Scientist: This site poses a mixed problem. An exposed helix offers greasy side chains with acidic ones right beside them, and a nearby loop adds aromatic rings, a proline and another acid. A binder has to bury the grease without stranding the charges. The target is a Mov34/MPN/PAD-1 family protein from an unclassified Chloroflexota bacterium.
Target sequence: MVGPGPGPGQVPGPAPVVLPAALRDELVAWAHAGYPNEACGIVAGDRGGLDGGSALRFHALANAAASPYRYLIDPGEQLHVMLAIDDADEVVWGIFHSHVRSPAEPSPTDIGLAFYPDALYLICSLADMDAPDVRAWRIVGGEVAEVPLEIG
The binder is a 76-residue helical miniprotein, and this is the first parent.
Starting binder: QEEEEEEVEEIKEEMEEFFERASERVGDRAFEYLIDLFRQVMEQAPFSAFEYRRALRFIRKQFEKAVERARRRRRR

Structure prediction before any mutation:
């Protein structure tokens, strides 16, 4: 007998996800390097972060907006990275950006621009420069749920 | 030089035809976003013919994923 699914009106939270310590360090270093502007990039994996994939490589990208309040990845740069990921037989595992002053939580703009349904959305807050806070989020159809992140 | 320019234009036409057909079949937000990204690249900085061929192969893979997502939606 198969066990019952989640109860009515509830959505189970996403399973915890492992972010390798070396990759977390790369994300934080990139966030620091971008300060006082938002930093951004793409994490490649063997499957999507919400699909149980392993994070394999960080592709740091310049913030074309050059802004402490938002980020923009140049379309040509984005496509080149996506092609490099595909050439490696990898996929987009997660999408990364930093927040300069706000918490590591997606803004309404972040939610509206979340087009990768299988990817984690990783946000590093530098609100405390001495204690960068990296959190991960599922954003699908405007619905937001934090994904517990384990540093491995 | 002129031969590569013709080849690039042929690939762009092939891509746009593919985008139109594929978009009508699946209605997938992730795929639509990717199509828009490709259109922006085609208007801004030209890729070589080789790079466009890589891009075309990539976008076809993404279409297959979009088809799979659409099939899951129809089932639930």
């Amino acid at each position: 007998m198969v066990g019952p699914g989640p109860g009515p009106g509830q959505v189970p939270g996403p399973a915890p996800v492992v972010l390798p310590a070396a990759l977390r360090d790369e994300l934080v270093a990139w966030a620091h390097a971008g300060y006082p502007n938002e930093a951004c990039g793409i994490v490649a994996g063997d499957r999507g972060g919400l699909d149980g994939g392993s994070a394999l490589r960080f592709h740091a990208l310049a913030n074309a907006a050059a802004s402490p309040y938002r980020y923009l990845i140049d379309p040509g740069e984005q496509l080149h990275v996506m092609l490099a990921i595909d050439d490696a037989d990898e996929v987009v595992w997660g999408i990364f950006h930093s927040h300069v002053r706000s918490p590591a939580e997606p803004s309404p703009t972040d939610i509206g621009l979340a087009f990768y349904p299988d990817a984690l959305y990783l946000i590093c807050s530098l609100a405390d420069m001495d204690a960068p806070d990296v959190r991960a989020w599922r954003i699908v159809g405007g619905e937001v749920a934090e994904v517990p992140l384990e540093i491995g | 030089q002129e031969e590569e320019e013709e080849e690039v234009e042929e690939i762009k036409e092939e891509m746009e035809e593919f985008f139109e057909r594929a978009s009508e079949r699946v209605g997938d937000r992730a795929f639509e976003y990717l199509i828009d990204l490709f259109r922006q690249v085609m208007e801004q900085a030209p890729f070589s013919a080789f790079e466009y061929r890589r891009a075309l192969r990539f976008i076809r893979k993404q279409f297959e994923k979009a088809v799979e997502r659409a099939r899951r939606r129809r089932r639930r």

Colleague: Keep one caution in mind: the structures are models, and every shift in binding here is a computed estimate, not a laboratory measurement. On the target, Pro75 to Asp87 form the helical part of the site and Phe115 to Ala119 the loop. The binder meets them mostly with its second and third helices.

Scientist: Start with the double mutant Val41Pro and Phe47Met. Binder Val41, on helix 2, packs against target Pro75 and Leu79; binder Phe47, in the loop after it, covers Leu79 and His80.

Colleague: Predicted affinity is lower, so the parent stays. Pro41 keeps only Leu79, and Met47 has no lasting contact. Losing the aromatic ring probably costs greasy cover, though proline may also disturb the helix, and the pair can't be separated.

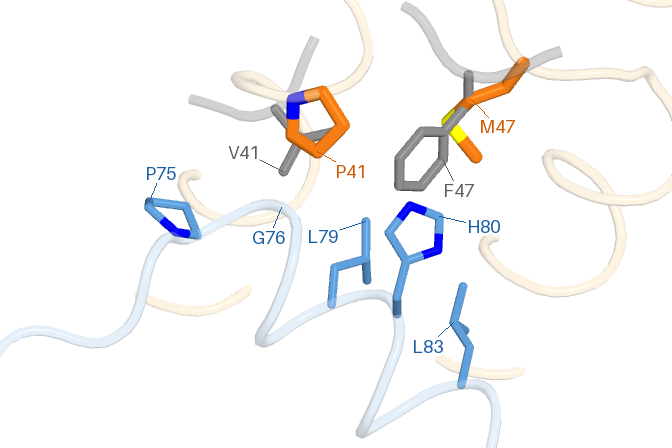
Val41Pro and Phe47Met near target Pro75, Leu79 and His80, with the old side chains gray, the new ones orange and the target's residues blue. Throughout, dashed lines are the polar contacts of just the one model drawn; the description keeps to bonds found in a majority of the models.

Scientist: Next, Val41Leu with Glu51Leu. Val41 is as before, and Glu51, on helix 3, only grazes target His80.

★ ★ ★ ★

Your answer must be an exact transcription of every entry, minus the pictures.

**Response area:**
Scientist: This site poses a mixed problem. An exposed helix offers greasy side chains with acidic ones right beside them, and a nearby loop adds aromatic rings, a proline and another acid. A binder has to bury the grease without stranding the charges. The target is a Mov34/MPN/PAD-1 family protein from an unclassified Chloroflexota bacterium.
Target sequence: MVGPGPGPGQVPGPAPVVLPAALRDELVAWAHAGYPNEACGIVAGDRGGLDGGSALRFHALANAAASPYRYLIDPGEQLHVMLAIDDADEVVWGIFHSHVRSPAEPSPTDIGLAFYPDALYLICSLADMDAPDVRAWRIVGGEVAEVPLEIG
The binder is a 76-residue helical miniprotein, and this is the first parent.
Starting binder: QEEEEEEVEEIKEEMEEFFERASERVGDRAFEYLIDLFRQVMEQAPFSAFEYRRALRFIRKQFEKAVERARRRRRR

Structure prediction before any mutation:
């Protein structure tokens, strides 16, 4: 007998996800390097972060907006990275950006621009420069749920 | 030089035809976003013919994923 699914009106939270310590360090270093502007990039994996994939490589990208309040990845740069990921037989595992002053939580703009349904959305807050806070989020159809992140 | 320019234009036409057909079949937000990204690249900085061929192969893979997502939606 198969066990019952989640109860009515509830959505189970996403399973915890492992972010390798070396990759977390790369994300934080990139966030620091971008300060006082938002930093951004793409994490490649063997499957999507919400699909149980392993994070394999960080592709740091310049913030074309050059802004402490938002980020923009140049379309040509984005496509080149996506092609490099595909050439490696990898996929987009997660999408990364930093927040300069706000918490590591997606803004309404972040939610509206979340087009990768299988990817984690990783946000590093530098609100405390001495204690960068990296959190991960599922954003699908405007619905937001934090994904517990384990540093491995 | 002129031969590569013709080849690039042929690939762009092939891509746009593919985008139109594929978009009508699946209605997938992730795929639509990717199509828009490709259109922006085609208007801004030209890729070589080789790079466009890589891009075309990539976008076809993404279409297959979009088809799979659409099939899951129809089932639930």
């Amino acid at each position: 007998m198969v066990g019952p699914g989640p109860g009515p009106g509830q959505v189970p939270g996403p399973a915890p996800v492992v972010l390798p310590a070396a990759l977390r360090d790369e994300l934080v270093a990139w966030a620091h390097a971008g300060y006082p502007n938002e930093a951004c990039g793409i994490v490649a994996g063997d499957r999507g972060g919400l699909d149980g994939g392993s994070a394999l490589r960080f592709h740091a990208l310049a913030n074309a907006a050059a802004s402490p309040y938002r980020y923009l990845i140049d379309p040509g740069e984005q496509l080149h990275v996506m092609l490099a990921i595909d050439d490696a037989d990898e996929v987009v595992w997660g999408i990364f950006h930093s927040h300069v002053r706000s918490p590591a939580e997606p803004s309404p703009t972040d939610i509206g621009l979340a087009f990768y349904p299988d990817a984690l959305y990783l946000i590093c807050s530098l609100a405390d420069m001495d204690a960068p806070d990296v959190r991960a989020w599922r954003i699908v159809g405007g619905e937001v749920a934090e994904v517990p992140l384990e540093i491995g | 030089q002129e031969e590569e320019e013709e080849e690039v234009e042929e690939i762009k036409e092939e891509m746009e035809e593919f985008f139109e057909r594929a978009s009508e079949r699946v209605g997938d937000r992730a795929f639509e976003y990717l199509i828009d990204l490709f259109r922006q690249v085609m208007e801004q900085a030209p890729f070589s013919a080789f790079e466009y061929r890589r891009a075309l192969r990539f976008i076809r893979k993404q279409f297959e994923k979009a088809v799979e997502r659409a099939r899951r939606r129809r089932r639930r």

Colleague: Keep one caution in mind: the structures are models, and every shift in binding here is a computed estimate, not a laboratory measurement. On the target, Pro75 to Asp87 form the helical part of the site and Phe115 to Ala119 the loop. The binder meets them mostly with its second and third helices.

Scientist: Start with the double mutant Val41Pro and Phe47Met. Binder Val41, on helix 2, packs against target Pro75 and Leu79; binder Phe47, in the loop after it, covers Leu79 and His80.

Colleague: Predicted affinity is lower, so the parent stays. Pro41 keeps only Leu79, and Met47 has no lasting contact. Losing the aromatic ring probably costs greasy cover, though proline may also disturb the helix, and the pair can't be separated.

Val41Pro and Phe47Met near target Pro75, Leu79 and His80, with the old side chains gray, the new ones orange and the target's residues blue. Throughout, dashed lines are the polar contacts of just the one model drawn; the description keeps to bonds found in a majority of the models.

Scientist: Next, Val41Leu with Glu51Leu. Val41 is as before, and Glu51, on helix 3, only grazes target His80.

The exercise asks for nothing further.